WASHINGTON (AP) — Federal Reserve Chair Jerome Powell said Thursday that inflation remains too high and that bringing it down to the Fed’s target level will likely require a slower-growing economy and job market.
Powell noted that inflation has cooled significantly from a year ago. But he cautioned that the economy is growing faster than the Fed had expected and could continue to keep inflation elevated. As a result, the Fed chair said, it’s not yet clear whether inflation is on a steady path back to the Fed’s 2% target.

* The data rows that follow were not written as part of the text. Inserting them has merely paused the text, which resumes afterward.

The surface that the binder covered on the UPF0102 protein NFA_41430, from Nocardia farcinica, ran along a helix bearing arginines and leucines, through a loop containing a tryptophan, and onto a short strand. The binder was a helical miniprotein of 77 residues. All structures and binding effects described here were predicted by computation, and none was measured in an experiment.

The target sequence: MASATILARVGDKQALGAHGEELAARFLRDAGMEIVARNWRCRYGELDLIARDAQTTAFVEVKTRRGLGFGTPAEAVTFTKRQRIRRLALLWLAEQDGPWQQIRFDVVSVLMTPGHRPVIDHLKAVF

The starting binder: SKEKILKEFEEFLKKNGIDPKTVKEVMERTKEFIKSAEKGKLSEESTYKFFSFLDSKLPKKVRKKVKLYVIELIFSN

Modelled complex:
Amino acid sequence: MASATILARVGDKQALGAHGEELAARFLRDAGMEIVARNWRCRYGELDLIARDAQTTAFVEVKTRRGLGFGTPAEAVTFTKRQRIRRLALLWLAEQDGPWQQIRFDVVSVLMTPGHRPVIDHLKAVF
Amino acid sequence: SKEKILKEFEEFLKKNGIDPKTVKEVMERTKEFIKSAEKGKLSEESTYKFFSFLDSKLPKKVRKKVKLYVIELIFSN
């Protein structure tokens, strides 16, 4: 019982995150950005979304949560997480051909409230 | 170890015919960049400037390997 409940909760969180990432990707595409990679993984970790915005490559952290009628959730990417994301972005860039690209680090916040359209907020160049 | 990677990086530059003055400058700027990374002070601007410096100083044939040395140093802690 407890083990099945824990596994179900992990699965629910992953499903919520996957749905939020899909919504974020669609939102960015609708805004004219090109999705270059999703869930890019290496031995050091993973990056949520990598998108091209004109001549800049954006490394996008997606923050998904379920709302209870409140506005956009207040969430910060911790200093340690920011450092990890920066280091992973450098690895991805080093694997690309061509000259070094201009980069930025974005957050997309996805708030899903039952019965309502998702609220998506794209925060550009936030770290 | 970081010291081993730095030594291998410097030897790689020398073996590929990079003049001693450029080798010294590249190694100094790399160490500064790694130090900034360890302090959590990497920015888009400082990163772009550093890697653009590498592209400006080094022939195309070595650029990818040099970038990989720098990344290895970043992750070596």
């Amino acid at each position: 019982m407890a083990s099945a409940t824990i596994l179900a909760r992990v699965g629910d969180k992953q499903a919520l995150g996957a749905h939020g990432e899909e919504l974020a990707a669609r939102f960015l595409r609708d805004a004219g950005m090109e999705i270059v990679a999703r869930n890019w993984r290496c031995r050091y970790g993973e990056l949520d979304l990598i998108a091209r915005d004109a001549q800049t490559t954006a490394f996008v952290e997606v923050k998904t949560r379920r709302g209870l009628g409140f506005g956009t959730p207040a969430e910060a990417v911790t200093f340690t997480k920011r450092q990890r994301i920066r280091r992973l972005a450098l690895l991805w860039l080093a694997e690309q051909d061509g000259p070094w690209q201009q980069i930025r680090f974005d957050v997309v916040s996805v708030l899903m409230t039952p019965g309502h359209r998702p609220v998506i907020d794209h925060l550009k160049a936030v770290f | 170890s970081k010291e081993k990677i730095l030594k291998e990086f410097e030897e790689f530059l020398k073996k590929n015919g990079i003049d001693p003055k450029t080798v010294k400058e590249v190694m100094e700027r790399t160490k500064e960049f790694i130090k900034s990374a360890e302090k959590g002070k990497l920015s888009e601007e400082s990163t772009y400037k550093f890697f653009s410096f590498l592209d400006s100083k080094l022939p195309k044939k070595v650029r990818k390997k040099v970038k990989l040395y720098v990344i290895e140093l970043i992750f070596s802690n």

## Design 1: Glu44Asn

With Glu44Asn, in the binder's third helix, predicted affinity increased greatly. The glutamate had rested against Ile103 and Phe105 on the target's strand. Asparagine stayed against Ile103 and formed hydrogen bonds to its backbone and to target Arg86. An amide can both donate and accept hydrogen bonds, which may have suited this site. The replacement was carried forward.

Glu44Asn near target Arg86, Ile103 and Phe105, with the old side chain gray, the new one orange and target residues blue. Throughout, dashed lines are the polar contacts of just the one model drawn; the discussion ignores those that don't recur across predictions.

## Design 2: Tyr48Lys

“We certainly have a very resilient economy on our hands,” Powell said in a discussion at the Economic Club of New York. “Many forecasts called for the U.S. economy to be in recession this year. Not only has that not happened; growth is now running for this year above its longer-run trend. So that’s been a surprise.”

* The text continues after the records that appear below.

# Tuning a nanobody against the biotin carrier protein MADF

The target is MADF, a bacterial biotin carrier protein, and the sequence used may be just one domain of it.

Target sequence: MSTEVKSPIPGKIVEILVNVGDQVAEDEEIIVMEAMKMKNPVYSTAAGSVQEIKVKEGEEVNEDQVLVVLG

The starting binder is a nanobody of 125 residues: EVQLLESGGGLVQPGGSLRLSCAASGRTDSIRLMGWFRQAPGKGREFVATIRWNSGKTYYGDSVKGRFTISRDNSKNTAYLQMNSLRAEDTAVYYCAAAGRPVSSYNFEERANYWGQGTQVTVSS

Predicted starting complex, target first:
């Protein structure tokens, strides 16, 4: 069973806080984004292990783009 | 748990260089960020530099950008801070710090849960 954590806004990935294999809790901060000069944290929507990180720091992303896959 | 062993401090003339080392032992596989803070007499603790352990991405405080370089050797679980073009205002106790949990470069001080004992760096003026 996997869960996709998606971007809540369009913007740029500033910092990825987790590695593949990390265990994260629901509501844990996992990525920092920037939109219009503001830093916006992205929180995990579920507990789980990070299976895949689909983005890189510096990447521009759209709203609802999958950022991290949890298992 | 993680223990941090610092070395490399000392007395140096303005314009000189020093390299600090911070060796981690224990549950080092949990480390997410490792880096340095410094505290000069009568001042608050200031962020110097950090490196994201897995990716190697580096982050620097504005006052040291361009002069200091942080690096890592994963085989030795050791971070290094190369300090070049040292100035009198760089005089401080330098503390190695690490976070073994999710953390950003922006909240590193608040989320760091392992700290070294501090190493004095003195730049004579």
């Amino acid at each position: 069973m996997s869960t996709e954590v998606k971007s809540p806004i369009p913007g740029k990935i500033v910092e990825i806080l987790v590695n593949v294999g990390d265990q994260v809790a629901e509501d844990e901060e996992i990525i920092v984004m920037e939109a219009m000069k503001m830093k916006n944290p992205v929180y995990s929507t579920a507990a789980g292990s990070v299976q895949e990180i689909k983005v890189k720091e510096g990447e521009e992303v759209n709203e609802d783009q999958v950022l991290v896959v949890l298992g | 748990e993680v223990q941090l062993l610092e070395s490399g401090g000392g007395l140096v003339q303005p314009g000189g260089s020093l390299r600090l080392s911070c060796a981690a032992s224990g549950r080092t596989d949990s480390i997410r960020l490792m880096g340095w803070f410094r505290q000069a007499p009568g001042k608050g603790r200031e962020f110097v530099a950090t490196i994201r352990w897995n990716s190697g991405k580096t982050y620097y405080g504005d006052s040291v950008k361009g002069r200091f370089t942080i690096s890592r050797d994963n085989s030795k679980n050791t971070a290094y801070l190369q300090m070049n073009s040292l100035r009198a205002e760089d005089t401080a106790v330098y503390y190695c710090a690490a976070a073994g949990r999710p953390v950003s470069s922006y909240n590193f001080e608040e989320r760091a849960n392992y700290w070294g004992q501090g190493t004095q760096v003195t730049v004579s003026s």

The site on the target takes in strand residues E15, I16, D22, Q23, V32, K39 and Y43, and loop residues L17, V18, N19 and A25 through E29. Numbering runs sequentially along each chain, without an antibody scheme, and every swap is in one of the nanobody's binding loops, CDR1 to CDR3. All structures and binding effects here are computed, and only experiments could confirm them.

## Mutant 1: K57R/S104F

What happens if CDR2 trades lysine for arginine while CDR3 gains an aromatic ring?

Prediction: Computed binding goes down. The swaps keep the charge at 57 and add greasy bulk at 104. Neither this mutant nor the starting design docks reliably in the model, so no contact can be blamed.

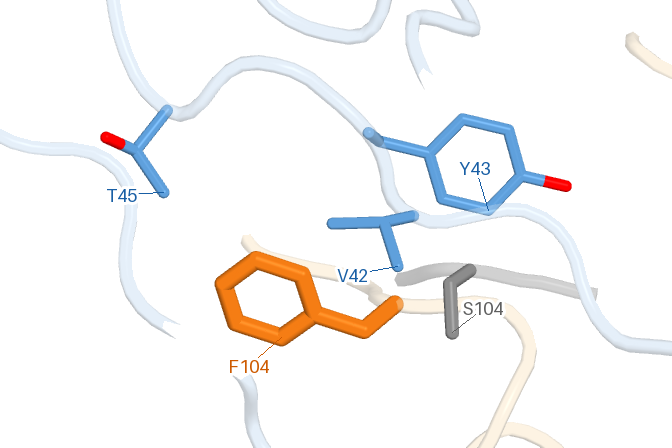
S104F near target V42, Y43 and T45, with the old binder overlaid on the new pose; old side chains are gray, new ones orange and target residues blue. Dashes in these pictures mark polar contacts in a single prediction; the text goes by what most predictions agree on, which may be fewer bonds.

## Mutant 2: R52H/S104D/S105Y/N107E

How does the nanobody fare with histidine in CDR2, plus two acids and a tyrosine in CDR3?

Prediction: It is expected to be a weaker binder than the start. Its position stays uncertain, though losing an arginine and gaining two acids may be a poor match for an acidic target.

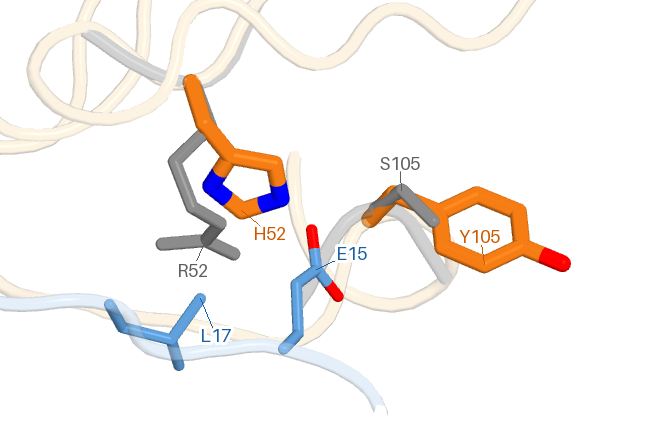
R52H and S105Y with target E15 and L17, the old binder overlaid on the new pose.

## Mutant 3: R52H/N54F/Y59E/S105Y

Powell’s comments echoed speeches from other Fed officials this week, which have underscored that they are grappling with an unusual and unexpected development: Inflation is slowing even while economic growth and hiring have been robust.

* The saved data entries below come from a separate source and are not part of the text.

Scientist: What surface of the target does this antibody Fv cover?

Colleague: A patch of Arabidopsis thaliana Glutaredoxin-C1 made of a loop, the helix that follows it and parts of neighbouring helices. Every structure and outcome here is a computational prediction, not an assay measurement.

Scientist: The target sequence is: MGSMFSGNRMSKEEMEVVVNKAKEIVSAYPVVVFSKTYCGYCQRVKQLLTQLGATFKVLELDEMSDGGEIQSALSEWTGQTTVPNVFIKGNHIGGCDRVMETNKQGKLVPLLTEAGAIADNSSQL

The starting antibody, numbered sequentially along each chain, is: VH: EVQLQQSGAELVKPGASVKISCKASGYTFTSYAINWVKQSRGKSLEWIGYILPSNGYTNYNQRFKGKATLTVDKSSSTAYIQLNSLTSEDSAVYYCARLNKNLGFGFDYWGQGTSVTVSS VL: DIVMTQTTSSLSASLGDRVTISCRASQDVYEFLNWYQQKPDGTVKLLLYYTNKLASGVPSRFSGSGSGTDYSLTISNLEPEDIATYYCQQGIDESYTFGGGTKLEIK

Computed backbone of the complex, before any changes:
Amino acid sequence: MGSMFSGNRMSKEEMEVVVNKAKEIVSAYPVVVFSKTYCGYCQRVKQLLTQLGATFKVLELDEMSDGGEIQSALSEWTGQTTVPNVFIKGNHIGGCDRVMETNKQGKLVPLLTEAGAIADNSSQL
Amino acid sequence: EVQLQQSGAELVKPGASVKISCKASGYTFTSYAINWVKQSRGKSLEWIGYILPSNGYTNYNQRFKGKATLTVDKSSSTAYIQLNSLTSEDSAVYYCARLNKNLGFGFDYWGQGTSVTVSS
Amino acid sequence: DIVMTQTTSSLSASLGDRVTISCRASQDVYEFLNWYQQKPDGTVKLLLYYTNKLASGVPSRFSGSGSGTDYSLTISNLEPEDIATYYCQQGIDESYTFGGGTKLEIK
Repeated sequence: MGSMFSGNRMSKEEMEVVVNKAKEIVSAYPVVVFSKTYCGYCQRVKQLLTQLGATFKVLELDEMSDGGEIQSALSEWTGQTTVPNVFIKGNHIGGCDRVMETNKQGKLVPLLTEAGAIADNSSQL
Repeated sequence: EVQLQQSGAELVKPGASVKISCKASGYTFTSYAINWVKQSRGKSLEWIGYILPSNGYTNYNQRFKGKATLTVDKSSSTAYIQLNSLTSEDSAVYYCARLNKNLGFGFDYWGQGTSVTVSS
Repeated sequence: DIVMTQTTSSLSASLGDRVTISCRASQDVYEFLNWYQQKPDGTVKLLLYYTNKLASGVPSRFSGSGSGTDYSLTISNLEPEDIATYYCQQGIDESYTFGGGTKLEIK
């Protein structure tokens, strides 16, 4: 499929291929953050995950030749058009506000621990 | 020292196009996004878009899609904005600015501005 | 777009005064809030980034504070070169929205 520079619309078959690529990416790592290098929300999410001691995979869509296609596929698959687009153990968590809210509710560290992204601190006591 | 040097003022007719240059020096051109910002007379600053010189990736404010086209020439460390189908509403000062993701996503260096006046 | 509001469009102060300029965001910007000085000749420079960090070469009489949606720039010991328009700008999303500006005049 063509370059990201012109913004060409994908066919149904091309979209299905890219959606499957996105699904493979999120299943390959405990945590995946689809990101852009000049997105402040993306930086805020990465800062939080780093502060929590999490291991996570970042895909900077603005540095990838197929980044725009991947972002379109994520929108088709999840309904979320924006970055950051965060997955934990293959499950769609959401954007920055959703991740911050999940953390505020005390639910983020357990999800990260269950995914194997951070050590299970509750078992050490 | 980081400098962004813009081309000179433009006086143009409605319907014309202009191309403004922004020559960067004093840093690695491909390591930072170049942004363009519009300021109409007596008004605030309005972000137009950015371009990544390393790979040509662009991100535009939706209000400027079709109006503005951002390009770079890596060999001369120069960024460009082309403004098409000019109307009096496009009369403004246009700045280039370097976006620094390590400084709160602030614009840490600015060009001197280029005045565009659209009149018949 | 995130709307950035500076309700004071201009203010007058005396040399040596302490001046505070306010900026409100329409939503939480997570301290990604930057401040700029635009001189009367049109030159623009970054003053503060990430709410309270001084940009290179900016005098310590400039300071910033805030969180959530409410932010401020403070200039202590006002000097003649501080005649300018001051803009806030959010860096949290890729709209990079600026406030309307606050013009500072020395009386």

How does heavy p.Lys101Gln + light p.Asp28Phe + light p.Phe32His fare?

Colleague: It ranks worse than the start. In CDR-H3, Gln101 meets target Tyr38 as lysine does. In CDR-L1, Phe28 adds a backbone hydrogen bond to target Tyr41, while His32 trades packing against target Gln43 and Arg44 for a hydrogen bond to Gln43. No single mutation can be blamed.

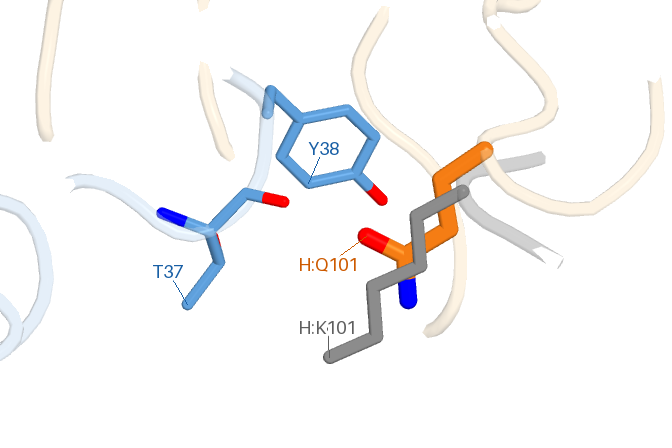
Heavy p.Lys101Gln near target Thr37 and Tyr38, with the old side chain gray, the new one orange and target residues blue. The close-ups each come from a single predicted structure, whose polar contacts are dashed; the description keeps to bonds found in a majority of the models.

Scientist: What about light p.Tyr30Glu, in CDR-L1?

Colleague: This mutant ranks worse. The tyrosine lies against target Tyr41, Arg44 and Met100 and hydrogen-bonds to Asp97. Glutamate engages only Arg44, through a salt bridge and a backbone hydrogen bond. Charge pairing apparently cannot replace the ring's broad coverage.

In its drive to tame inflation, the Fed has raised its key rate 11 times since March 2022 to about 5.4%, its highest level in 22 years. Though inflation has tumbled from its peaks of last year, it still has further to go to reach the Fed’s 2% inflation target . Doing so is likely to require slower economic growth.
If the healthy economic expansion and hiring endure, Powell said Thursday, the central bank might have to further raise its benchmark rate. The Fed’s long series of rate hikes have raised the costs of auto and home loans, credit card borrowing and business loans, imposing financial burdens on many households and companies.
At the same time, Powell suggested that the Fed might not have to impose another hike, at least not soon, because of a spike in longer-term bond rates. The rise in long-term rates has contributed to a jump in the average cost of a 30-year mortgage to nearly 8%. Higher long-term rates, coming on top of the Fed’s own short-term rate hikes, could help slow growth and cool inflation, thereby easing pressure on the Fed to hike further.
“That’s exactly what we’re trying to achieve,” Powell said.
“At the margin,” he said, “it could” mean the Fed won’t have to further raise rates.
Yet Powell also said there was no evidence that interest rates are too high right now, a signal that he thinks the Fed could raise them further without causing a recession in the process.
Asked Thursday about the economy’s resilience despite the rate hikes, Powell suggested that interest rates simply “haven’t been high enough for long enough.” Many economists expect that the Fed, even if it doesn’t raise its rate again, will keep them high for an extended period.
Last month, Fed officials predicted that they would impose one more rate hike before the end of the year. Economists and Wall Street traders expect the central bank to leave rates unchanged when it next meets in about two weeks.
Several recent economic reports have suggested that the economy is still growing robustly and that inflation could remain persistently elevated.
In September, hiring was much greater than had been expected, with the unemployment rate staying near a half-century low. Strong hiring typically empowers workers to demand higher wages, which, in turn, can worsen inflation if their employers pass on the higher labor costs by raising their prices.
Yet so far, Powell noted that wage growth has slowed. Other measures of the job market are also cooling, a trend that could keep inflation contained. Indeed, even with solid economic growth, inflation has largely decelerated: The Fed’s preferred measure of price changes eased to 3.5% in September compared with 12 months earlier, down sharply from a year-over-year peak of 7% in June 2022.
On Wednesday, Christopher Waller, an influential member of the Fed’s governing board, suggested that the slowdown in inflation even as the economy has remained healthy is “great news” but also “a little too good to be true.” He noted that growth could either slow, helping cool inflation, or remain strong, fueling higher inflation and requiring further rate hikes by the Fed to contain it.
“It is too soon to tell,” Waller said. “I believe we can wait, watch and see how the economy evolves before making definitive moves.”